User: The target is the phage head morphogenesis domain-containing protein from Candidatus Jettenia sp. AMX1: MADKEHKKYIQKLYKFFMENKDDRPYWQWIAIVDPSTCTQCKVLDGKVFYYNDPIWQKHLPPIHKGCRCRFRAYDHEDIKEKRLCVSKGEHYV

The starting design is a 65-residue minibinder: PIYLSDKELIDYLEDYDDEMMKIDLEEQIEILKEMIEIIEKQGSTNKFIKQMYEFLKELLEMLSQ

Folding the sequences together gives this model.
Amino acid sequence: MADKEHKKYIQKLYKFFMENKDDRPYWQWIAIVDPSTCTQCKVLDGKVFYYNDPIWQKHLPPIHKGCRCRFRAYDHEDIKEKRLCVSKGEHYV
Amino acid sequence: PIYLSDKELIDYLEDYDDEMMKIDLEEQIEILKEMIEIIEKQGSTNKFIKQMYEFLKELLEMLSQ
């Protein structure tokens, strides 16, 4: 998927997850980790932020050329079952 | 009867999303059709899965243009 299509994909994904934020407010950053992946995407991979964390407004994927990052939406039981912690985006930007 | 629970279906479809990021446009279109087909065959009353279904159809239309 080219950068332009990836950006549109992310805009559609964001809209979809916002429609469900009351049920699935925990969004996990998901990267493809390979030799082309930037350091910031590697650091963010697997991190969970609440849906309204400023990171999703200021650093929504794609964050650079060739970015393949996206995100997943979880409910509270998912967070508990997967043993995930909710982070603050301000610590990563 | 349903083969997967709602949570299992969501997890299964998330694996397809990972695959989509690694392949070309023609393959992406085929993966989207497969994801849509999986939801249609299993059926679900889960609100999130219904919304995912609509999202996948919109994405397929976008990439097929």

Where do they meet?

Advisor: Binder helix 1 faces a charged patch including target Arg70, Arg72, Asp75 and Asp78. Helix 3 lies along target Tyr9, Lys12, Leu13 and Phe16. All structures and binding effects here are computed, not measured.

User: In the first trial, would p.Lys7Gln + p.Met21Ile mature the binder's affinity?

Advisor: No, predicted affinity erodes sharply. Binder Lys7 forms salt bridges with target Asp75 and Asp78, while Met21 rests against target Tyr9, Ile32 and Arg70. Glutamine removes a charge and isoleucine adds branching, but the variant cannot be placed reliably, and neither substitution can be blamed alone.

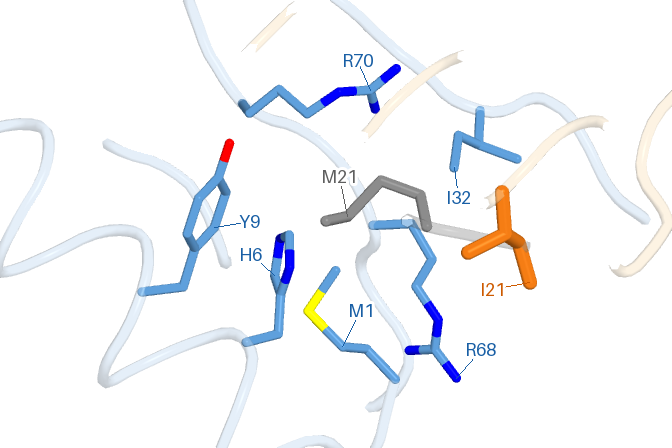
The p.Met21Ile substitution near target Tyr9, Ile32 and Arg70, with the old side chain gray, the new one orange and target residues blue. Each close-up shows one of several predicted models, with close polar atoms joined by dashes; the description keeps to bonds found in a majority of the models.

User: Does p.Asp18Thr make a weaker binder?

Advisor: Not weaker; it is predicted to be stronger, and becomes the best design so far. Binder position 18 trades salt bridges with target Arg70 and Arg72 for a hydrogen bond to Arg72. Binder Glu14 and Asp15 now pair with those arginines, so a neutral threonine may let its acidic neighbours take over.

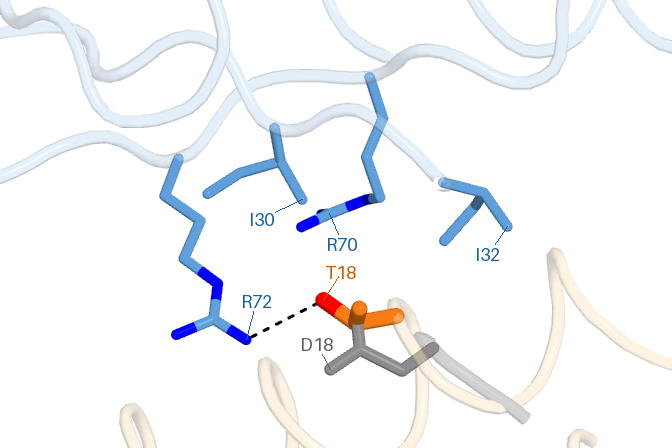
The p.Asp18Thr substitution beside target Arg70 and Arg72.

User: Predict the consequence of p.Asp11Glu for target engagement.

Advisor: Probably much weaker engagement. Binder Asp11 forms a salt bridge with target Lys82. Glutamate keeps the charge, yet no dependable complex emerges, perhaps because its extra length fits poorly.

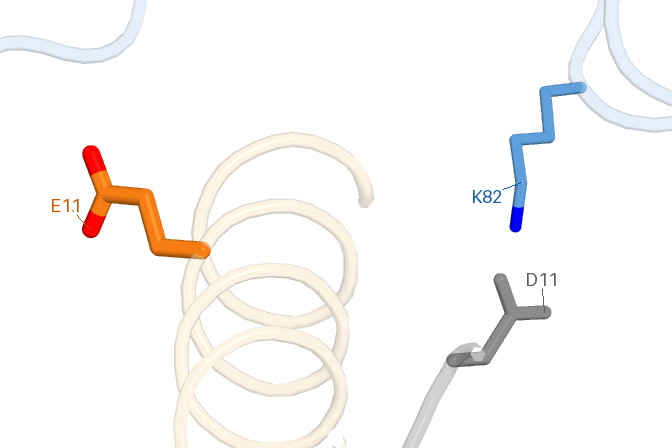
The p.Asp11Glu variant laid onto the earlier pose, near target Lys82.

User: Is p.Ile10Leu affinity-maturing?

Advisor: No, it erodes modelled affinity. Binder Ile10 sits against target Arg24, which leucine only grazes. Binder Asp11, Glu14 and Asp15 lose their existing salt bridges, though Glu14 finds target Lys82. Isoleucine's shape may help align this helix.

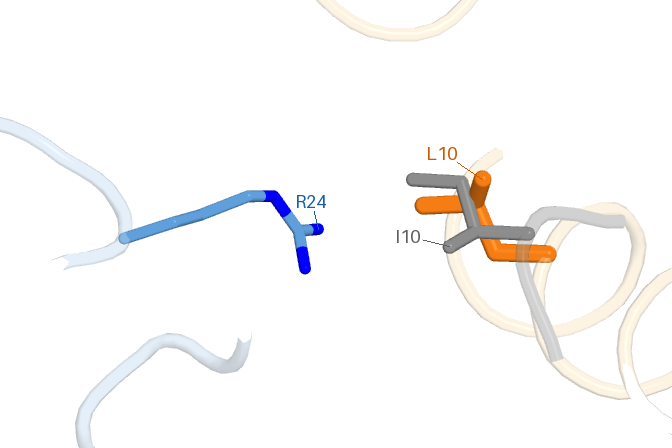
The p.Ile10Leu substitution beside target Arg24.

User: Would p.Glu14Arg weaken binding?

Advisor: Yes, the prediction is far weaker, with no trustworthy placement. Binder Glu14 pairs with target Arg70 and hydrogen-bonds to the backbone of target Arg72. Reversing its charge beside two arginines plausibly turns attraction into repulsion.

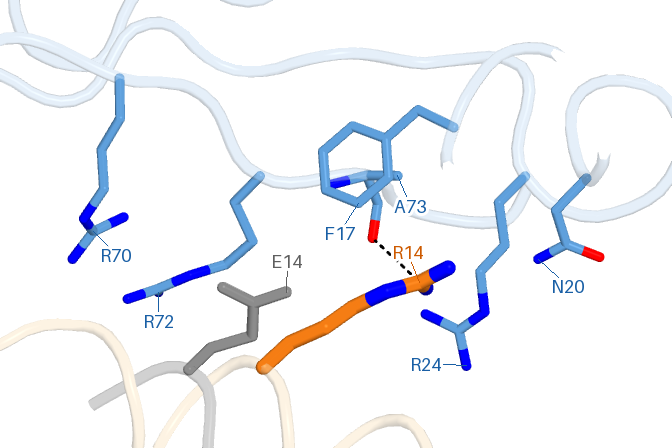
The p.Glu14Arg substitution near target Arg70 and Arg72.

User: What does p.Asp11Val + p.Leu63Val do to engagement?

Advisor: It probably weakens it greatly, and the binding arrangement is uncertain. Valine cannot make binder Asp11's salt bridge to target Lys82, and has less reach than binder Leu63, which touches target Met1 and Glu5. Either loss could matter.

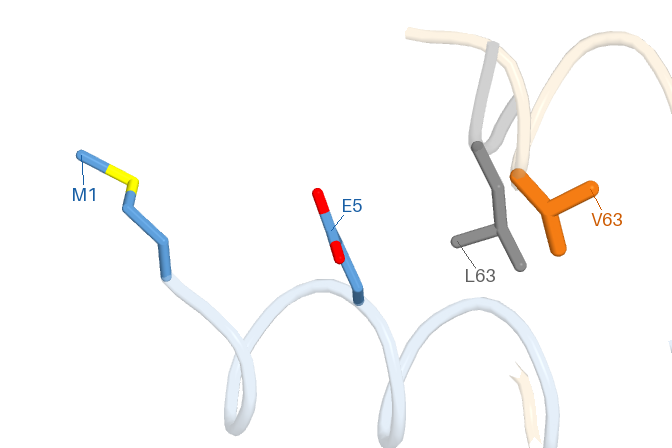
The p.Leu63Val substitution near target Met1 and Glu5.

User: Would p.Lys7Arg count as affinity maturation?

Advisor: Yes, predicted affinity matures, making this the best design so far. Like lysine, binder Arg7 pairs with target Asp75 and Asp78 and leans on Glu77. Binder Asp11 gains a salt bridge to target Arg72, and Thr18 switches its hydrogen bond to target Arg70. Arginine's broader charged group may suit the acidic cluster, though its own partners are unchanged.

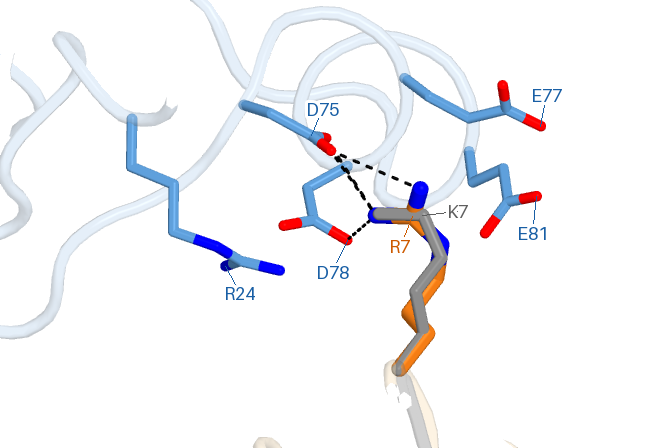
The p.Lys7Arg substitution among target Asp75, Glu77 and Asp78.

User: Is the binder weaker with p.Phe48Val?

▶ _Your task_: An exact copy of the records above is wanted, with the pictures omitted.

▶ _Exercise response_:
User: The target is the phage head morphogenesis domain-containing protein from Candidatus Jettenia sp. AMX1: MADKEHKKYIQKLYKFFMENKDDRPYWQWIAIVDPSTCTQCKVLDGKVFYYNDPIWQKHLPPIHKGCRCRFRAYDHEDIKEKRLCVSKGEHYV

The starting design is a 65-residue minibinder: PIYLSDKELIDYLEDYDDEMMKIDLEEQIEILKEMIEIIEKQGSTNKFIKQMYEFLKELLEMLSQ

Folding the sequences together gives this model.
Amino acid sequence: MADKEHKKYIQKLYKFFMENKDDRPYWQWIAIVDPSTCTQCKVLDGKVFYYNDPIWQKHLPPIHKGCRCRFRAYDHEDIKEKRLCVSKGEHYV
Amino acid sequence: PIYLSDKELIDYLEDYDDEMMKIDLEEQIEILKEMIEIIEKQGSTNKFIKQMYEFLKELLEMLSQ
């Protein structure tokens, strides 16, 4: 998927997850980790932020050329079952 | 009867999303059709899965243009 299509994909994904934020407010950053992946995407991979964390407004994927990052939406039981912690985006930007 | 629970279906479809990021446009279109087909065959009353279904159809239309 080219950068332009990836950006549109992310805009559609964001809209979809916002429609469900009351049920699935925990969004996990998901990267493809390979030799082309930037350091910031590697650091963010697997991190969970609440849906309204400023990171999703200021650093929504794609964050650079060739970015393949996206995100997943979880409910509270998912967070508990997967043993995930909710982070603050301000610590990563 | 349903083969997967709602949570299992969501997890299964998330694996397809990972695959989509690694392949070309023609393959992406085929993966989207497969994801849509999986939801249609299993059926679900889960609100999130219904919304995912609509999202996948919109994405397929976008990439097929």

Where do they meet?

Advisor: Binder helix 1 faces a charged patch including target Arg70, Arg72, Asp75 and Asp78. Helix 3 lies along target Tyr9, Lys12, Leu13 and Phe16. All structures and binding effects here are computed, not measured.

User: In the first trial, would p.Lys7Gln + p.Met21Ile mature the binder's affinity?

Advisor: No, predicted affinity erodes sharply. Binder Lys7 forms salt bridges with target Asp75 and Asp78, while Met21 rests against target Tyr9, Ile32 and Arg70. Glutamine removes a charge and isoleucine adds branching, but the variant cannot be placed reliably, and neither substitution can be blamed alone.

The p.Met21Ile substitution near target Tyr9, Ile32 and Arg70, with the old side chain gray, the new one orange and target residues blue. Each close-up shows one of several predicted models, with close polar atoms joined by dashes; the description keeps to bonds found in a majority of the models.

User: Does p.Asp18Thr make a weaker binder?

Advisor: Not weaker; it is predicted to be stronger, and becomes the best design so far. Binder position 18 trades salt bridges with target Arg70 and Arg72 for a hydrogen bond to Arg72. Binder Glu14 and Asp15 now pair with those arginines, so a neutral threonine may let its acidic neighbours take over.

The p.Asp18Thr substitution beside target Arg70 and Arg72.

User: Predict the consequence of p.Asp11Glu for target engagement.

Advisor: Probably much weaker engagement. Binder Asp11 forms a salt bridge with target Lys82. Glutamate keeps the charge, yet no dependable complex emerges, perhaps because its extra length fits poorly.

The p.Asp11Glu variant laid onto the earlier pose, near target Lys82.

User: Is p.Ile10Leu affinity-maturing?

Advisor: No, it erodes modelled affinity. Binder Ile10 sits against target Arg24, which leucine only grazes. Binder Asp11, Glu14 and Asp15 lose their existing salt bridges, though Glu14 finds target Lys82. Isoleucine's shape may help align this helix.

The p.Ile10Leu substitution beside target Arg24.

User: Would p.Glu14Arg weaken binding?

Advisor: Yes, the prediction is far weaker, with no trustworthy placement. Binder Glu14 pairs with target Arg70 and hydrogen-bonds to the backbone of target Arg72. Reversing its charge beside two arginines plausibly turns attraction into repulsion.

The p.Glu14Arg substitution near target Arg70 and Arg72.

User: What does p.Asp11Val + p.Leu63Val do to engagement?

Advisor: It probably weakens it greatly, and the binding arrangement is uncertain. Valine cannot make binder Asp11's salt bridge to target Lys82, and has less reach than binder Leu63, which touches target Met1 and Glu5. Either loss could matter.

The p.Leu63Val substitution near target Met1 and Glu5.

User: Would p.Lys7Arg count as affinity maturation?

Advisor: Yes, predicted affinity matures, making this the best design so far. Like lysine, binder Arg7 pairs with target Asp75 and Asp78 and leans on Glu77. Binder Asp11 gains a salt bridge to target Arg72, and Thr18 switches its hydrogen bond to target Arg70. Arginine's broader charged group may suit the acidic cluster, though its own partners are unchanged.

The p.Lys7Arg substitution among target Asp75, Glu77 and Asp78.

User: Is the binder weaker with p.Phe48Val?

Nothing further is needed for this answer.